(Dataset items)
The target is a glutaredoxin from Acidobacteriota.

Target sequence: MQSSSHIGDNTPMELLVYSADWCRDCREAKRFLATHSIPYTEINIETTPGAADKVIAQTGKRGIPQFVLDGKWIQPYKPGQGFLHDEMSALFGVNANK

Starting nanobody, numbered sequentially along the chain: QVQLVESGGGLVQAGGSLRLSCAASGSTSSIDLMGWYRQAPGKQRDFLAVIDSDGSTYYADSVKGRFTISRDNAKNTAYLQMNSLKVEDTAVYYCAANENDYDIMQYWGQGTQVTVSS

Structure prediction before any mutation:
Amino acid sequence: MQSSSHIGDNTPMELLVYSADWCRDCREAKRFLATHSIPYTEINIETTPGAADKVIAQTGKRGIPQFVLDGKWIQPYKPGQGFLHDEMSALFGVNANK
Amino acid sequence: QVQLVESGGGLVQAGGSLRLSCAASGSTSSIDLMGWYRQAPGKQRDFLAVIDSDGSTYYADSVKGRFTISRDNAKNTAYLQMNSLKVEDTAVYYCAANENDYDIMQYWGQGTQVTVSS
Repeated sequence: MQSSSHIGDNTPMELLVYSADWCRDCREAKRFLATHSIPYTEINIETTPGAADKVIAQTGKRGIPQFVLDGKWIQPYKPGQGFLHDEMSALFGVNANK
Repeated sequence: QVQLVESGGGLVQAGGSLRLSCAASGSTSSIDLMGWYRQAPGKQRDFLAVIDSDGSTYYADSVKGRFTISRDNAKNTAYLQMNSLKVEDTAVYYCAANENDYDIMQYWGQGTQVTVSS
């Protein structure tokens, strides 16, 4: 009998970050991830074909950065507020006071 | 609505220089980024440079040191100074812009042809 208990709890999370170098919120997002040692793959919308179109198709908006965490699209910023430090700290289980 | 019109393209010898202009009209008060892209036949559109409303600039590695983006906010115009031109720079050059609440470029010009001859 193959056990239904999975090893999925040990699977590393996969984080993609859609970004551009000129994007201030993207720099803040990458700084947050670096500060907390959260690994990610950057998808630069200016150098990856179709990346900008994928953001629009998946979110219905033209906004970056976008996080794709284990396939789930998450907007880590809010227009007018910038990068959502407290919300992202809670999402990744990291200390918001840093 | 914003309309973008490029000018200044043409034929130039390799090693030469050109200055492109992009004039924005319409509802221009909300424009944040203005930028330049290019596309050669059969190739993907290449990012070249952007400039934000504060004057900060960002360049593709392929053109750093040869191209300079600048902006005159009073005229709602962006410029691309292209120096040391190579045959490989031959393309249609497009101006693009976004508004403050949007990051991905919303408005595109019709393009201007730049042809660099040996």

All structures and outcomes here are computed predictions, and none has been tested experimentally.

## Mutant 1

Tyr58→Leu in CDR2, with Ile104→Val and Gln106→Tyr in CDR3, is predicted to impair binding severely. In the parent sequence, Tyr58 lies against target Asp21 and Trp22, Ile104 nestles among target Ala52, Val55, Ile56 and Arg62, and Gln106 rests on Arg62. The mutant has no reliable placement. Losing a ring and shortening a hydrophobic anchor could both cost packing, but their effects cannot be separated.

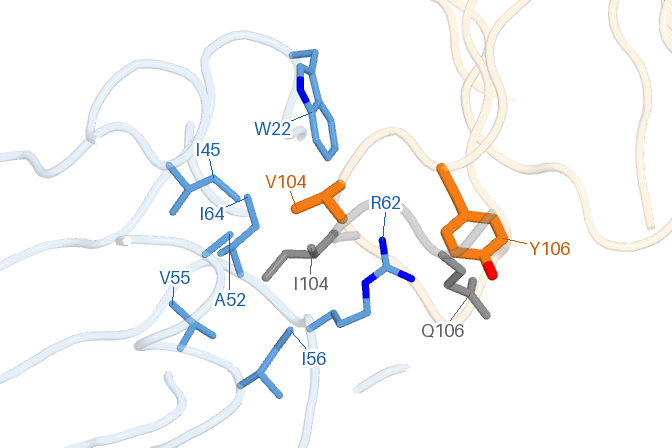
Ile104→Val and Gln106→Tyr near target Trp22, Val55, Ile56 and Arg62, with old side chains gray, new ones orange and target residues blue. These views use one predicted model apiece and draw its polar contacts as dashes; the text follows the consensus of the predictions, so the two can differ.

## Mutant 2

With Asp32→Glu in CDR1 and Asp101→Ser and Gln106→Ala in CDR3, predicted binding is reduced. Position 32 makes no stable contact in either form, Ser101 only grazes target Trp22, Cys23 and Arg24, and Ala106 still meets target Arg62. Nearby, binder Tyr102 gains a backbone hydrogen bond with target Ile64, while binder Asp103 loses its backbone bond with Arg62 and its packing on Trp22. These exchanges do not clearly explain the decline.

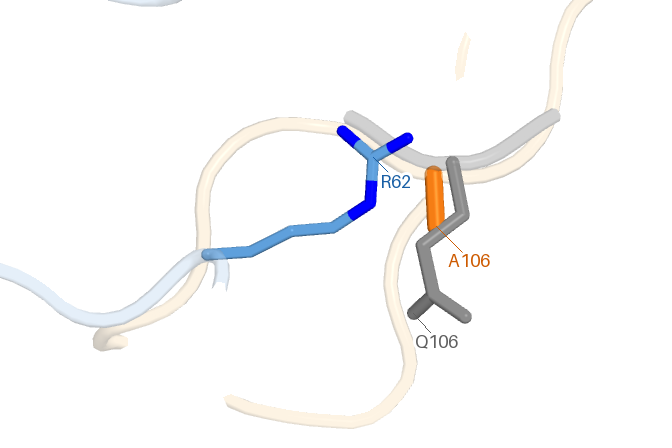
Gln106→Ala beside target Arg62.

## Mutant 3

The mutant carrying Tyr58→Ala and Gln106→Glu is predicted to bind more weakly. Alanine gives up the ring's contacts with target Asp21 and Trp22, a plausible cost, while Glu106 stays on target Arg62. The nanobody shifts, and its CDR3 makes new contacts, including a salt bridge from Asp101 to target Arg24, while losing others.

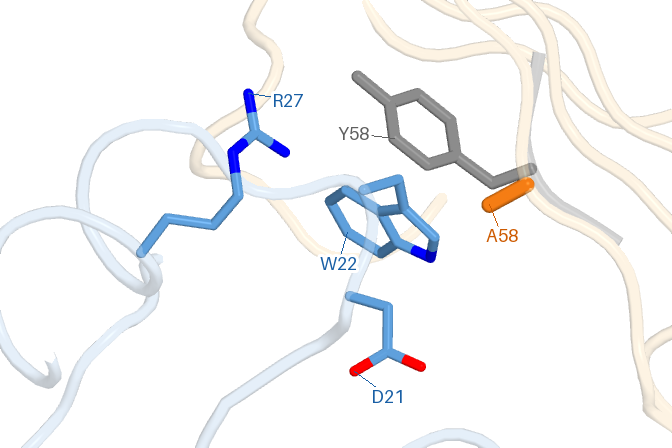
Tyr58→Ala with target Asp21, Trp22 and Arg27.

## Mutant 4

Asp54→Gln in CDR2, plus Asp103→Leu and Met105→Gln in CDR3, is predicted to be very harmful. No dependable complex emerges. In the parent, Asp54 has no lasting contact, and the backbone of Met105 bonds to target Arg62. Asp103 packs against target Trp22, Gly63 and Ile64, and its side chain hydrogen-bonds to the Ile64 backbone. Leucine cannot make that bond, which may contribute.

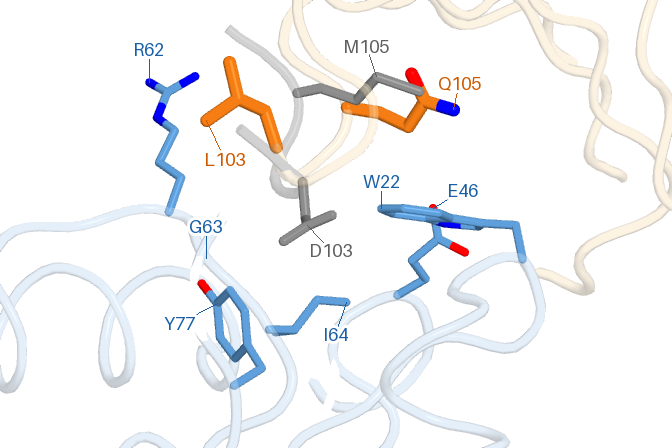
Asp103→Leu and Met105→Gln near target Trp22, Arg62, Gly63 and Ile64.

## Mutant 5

## Goal of the exercise
What is needed is an exact repetition of every entry, without the pictures.

## Task answer
The target is a glutaredoxin from Acidobacteriota.

Target sequence: MQSSSHIGDNTPMELLVYSADWCRDCREAKRFLATHSIPYTEINIETTPGAADKVIAQTGKRGIPQFVLDGKWIQPYKPGQGFLHDEMSALFGVNANK

Starting nanobody, numbered sequentially along the chain: QVQLVESGGGLVQAGGSLRLSCAASGSTSSIDLMGWYRQAPGKQRDFLAVIDSDGSTYYADSVKGRFTISRDNAKNTAYLQMNSLKVEDTAVYYCAANENDYDIMQYWGQGTQVTVSS

Structure prediction before any mutation:
Amino acid sequence: MQSSSHIGDNTPMELLVYSADWCRDCREAKRFLATHSIPYTEINIETTPGAADKVIAQTGKRGIPQFVLDGKWIQPYKPGQGFLHDEMSALFGVNANK
Amino acid sequence: QVQLVESGGGLVQAGGSLRLSCAASGSTSSIDLMGWYRQAPGKQRDFLAVIDSDGSTYYADSVKGRFTISRDNAKNTAYLQMNSLKVEDTAVYYCAANENDYDIMQYWGQGTQVTVSS
Repeated sequence: MQSSSHIGDNTPMELLVYSADWCRDCREAKRFLATHSIPYTEINIETTPGAADKVIAQTGKRGIPQFVLDGKWIQPYKPGQGFLHDEMSALFGVNANK
Repeated sequence: QVQLVESGGGLVQAGGSLRLSCAASGSTSSIDLMGWYRQAPGKQRDFLAVIDSDGSTYYADSVKGRFTISRDNAKNTAYLQMNSLKVEDTAVYYCAANENDYDIMQYWGQGTQVTVSS
């Protein structure tokens, strides 16, 4: 009998970050991830074909950065507020006071 | 609505220089980024440079040191100074812009042809 208990709890999370170098919120997002040692793959919308179109198709908006965490699209910023430090700290289980 | 019109393209010898202009009209008060892209036949559109409303600039590695983006906010115009031109720079050059609440470029010009001859 193959056990239904999975090893999925040990699977590393996969984080993609859609970004551009000129994007201030993207720099803040990458700084947050670096500060907390959260690994990610950057998808630069200016150098990856179709990346900008994928953001629009998946979110219905033209906004970056976008996080794709284990396939789930998450907007880590809010227009007018910038990068959502407290919300992202809670999402990744990291200390918001840093 | 914003309309973008490029000018200044043409034929130039390799090693030469050109200055492109992009004039924005319409509802221009909300424009944040203005930028330049290019596309050669059969190739993907290449990012070249952007400039934000504060004057900060960002360049593709392929053109750093040869191209300079600048902006005159009073005229709602962006410029691309292209120096040391190579045959490989031959393309249609497009101006693009976004508004403050949007990051991905919303408005595109019709393009201007730049042809660099040996």

All structures and outcomes here are computed predictions, and none has been tested experimentally.

## Mutant 1

Tyr58→Leu in CDR2, with Ile104→Val and Gln106→Tyr in CDR3, is predicted to impair binding severely. In the parent sequence, Tyr58 lies against target Asp21 and Trp22, Ile104 nestles among target Ala52, Val55, Ile56 and Arg62, and Gln106 rests on Arg62. The mutant has no reliable placement. Losing a ring and shortening a hydrophobic anchor could both cost packing, but their effects cannot be separated.

Ile104→Val and Gln106→Tyr near target Trp22, Val55, Ile56 and Arg62, with old side chains gray, new ones orange and target residues blue. These views use one predicted model apiece and draw its polar contacts as dashes; the text follows the consensus of the predictions, so the two can differ.

## Mutant 2

With Asp32→Glu in CDR1 and Asp101→Ser and Gln106→Ala in CDR3, predicted binding is reduced. Position 32 makes no stable contact in either form, Ser101 only grazes target Trp22, Cys23 and Arg24, and Ala106 still meets target Arg62. Nearby, binder Tyr102 gains a backbone hydrogen bond with target Ile64, while binder Asp103 loses its backbone bond with Arg62 and its packing on Trp22. These exchanges do not clearly explain the decline.

Gln106→Ala beside target Arg62.

## Mutant 3

The mutant carrying Tyr58→Ala and Gln106→Glu is predicted to bind more weakly. Alanine gives up the ring's contacts with target Asp21 and Trp22, a plausible cost, while Glu106 stays on target Arg62. The nanobody shifts, and its CDR3 makes new contacts, including a salt bridge from Asp101 to target Arg24, while losing others.

Tyr58→Ala with target Asp21, Trp22 and Arg27.

## Mutant 4

Asp54→Gln in CDR2, plus Asp103→Leu and Met105→Gln in CDR3, is predicted to be very harmful. No dependable complex emerges. In the parent, Asp54 has no lasting contact, and the backbone of Met105 bonds to target Arg62. Asp103 packs against target Trp22, Gly63 and Ile64, and its side chain hydrogen-bonds to the Ile64 backbone. Leucine cannot make that bond, which may contribute.

Asp103→Leu and Met105→Gln near target Trp22, Arg62, Gly63 and Ile64.

## Mutant 5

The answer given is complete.